WARNING:root:Variable [FeatureExtractor/MobilenetV2/layer_19_2_Conv2d_5_3x3_s2_128/weights] is available in checkpoint, but has an incompatible shape with model variable. Checkpoint shape: [[1, 1, 64, 128]], model variable shape: [[3, 3, 64, 128]]. This variable will not be initialized from the checkpoint.
after running like 10 minutes it prints out this:
Accumulating evaluation results...
DONE (t=1.73s).
Average Precision (AP) @[ IoU=0.50:0.95 | area= all | maxDets=100 ] = 0.000
Average Precision (AP) @[ IoU=0.50 | area= all | maxDets=100 ] = 0.002
Average Precision (AP) @[ IoU=0.75 | area= all | maxDets=100 ] = 0.000
Average Precision (AP) @[ IoU=0.50:0.95 | area= small | maxDets=100 ] = 0.000
Average Precision (AP) @[ IoU=0.50:0.95 | area=medium | maxDets=100 ] = 0.000
Average Precision (AP) @[ IoU=0.50:0.95 | area= large | maxDets=100 ] = 0.000
Average Recall (AR) @[ IoU=0.50:0.95 | area= all | maxDets= 1 ] = 0.000
Average Recall (AR) @[ IoU=0.50:0.95 | area= all | maxDets= 10 ] = 0.006
Average Recall (AR) @[ IoU=0.50:0.95 | area= all | maxDets=100 ] = 0.040
Average Recall (AR) @[ IoU=0.50:0.95 | area= small | maxDets=100 ] = 0.002
Average Recall (AR) @[ IoU=0.50:0.95 | area=medium | maxDets=100 ] = 0.026
Average Recall (AR) @[ IoU=0.50:0.95 | area= large | maxDets=100 ] = 0.050
I haven't changed the *.ckpt files just downloaded the original pretrained version of ssd_mobilenet_v2_coco_2018_03_29 and used these and linked them in the .config file.
I'm trying to figure it out for more than a day. Thank you for help.

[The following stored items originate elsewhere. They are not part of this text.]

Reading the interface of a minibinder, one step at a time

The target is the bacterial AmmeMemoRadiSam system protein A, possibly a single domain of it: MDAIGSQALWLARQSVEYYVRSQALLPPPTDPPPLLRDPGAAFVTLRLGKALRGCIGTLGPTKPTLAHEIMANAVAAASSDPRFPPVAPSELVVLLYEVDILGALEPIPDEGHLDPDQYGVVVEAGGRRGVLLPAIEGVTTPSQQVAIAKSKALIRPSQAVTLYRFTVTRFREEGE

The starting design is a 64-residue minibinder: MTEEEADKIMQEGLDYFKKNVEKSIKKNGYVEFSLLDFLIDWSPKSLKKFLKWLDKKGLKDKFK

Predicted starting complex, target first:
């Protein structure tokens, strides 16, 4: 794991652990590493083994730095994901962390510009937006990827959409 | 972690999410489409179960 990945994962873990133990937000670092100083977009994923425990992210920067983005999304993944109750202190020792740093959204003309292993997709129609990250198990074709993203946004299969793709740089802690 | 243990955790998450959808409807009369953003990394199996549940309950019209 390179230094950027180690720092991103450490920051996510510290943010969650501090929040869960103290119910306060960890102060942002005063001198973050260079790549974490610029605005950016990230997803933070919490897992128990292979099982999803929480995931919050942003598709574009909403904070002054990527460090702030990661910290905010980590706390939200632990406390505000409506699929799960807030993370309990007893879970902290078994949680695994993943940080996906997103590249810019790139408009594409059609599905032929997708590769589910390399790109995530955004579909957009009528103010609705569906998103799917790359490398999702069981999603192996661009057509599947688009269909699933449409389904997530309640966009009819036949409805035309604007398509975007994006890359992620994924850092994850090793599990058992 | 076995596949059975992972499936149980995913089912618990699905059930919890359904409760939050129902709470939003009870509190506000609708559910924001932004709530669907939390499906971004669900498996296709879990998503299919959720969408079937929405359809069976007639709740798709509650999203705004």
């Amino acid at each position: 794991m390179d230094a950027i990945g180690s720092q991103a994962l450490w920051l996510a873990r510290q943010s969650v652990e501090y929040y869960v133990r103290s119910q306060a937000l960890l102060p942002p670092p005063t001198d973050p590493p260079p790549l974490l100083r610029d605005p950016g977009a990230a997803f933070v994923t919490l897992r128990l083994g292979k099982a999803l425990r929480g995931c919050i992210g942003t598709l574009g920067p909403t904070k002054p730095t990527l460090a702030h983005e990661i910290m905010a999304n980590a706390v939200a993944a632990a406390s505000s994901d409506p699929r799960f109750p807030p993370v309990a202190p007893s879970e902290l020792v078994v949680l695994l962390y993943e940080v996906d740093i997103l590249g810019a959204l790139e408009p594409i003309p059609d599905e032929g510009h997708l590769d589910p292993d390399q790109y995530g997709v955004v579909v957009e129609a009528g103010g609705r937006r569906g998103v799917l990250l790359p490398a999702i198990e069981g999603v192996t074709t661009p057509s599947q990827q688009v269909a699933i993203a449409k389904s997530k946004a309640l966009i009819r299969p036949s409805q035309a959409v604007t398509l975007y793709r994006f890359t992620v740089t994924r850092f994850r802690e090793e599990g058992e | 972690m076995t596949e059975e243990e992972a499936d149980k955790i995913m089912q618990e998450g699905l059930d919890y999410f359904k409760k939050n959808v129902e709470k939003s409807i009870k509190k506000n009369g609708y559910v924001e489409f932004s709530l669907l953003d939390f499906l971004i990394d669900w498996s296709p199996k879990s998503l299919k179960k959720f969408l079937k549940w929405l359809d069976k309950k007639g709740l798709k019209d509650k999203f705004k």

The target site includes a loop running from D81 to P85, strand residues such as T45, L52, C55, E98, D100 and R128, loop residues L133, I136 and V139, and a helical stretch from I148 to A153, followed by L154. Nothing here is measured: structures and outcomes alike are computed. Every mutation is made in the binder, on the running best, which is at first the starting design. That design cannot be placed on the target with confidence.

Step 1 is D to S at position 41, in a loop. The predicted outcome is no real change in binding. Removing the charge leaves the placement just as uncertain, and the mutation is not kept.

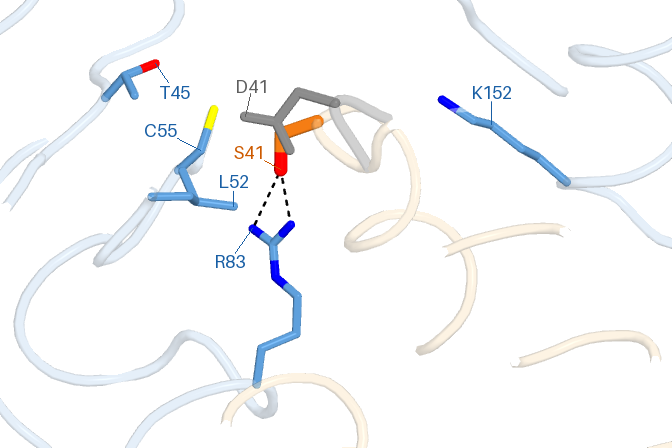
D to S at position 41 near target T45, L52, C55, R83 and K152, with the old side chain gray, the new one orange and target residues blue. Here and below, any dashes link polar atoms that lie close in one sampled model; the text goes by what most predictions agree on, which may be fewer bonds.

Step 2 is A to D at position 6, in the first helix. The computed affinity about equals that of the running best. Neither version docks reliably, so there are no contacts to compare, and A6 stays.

I recently ran into the same issue as Miroslav (exact same 4 warning messages). While @GPhilo is right that this warning message means that the checkpoint doesn't match the model, it appears that there was an issue generating this specific pre-trained checkpoint. Specifically, the ssd_mobilenet_v2_coco_2018_03_29.tar.gz
checkpoint seems to have been generated using a pre-release version of the config file. Here is the link to the related issue on GitHub:
https://github.com/tensorflow/models/issues/5315
In the end, I switched from the ssd_mobilenet_v2_coco.config
file in the tensorflow/models git repo to the pipeline.config
file included with the pre-trained checkpoint. Besides the normal settings that need changing, you also need to remove the batch_norm_trainable
flag. More info on this bug is here:
https://github.com/tensorflow/models/issues/4066
Note: My first attempt was to switch to the quantized version of MobileNet V2 SSD, but I didn't get the accuracy that I hoped for after re-training the model with my data set (not sure why).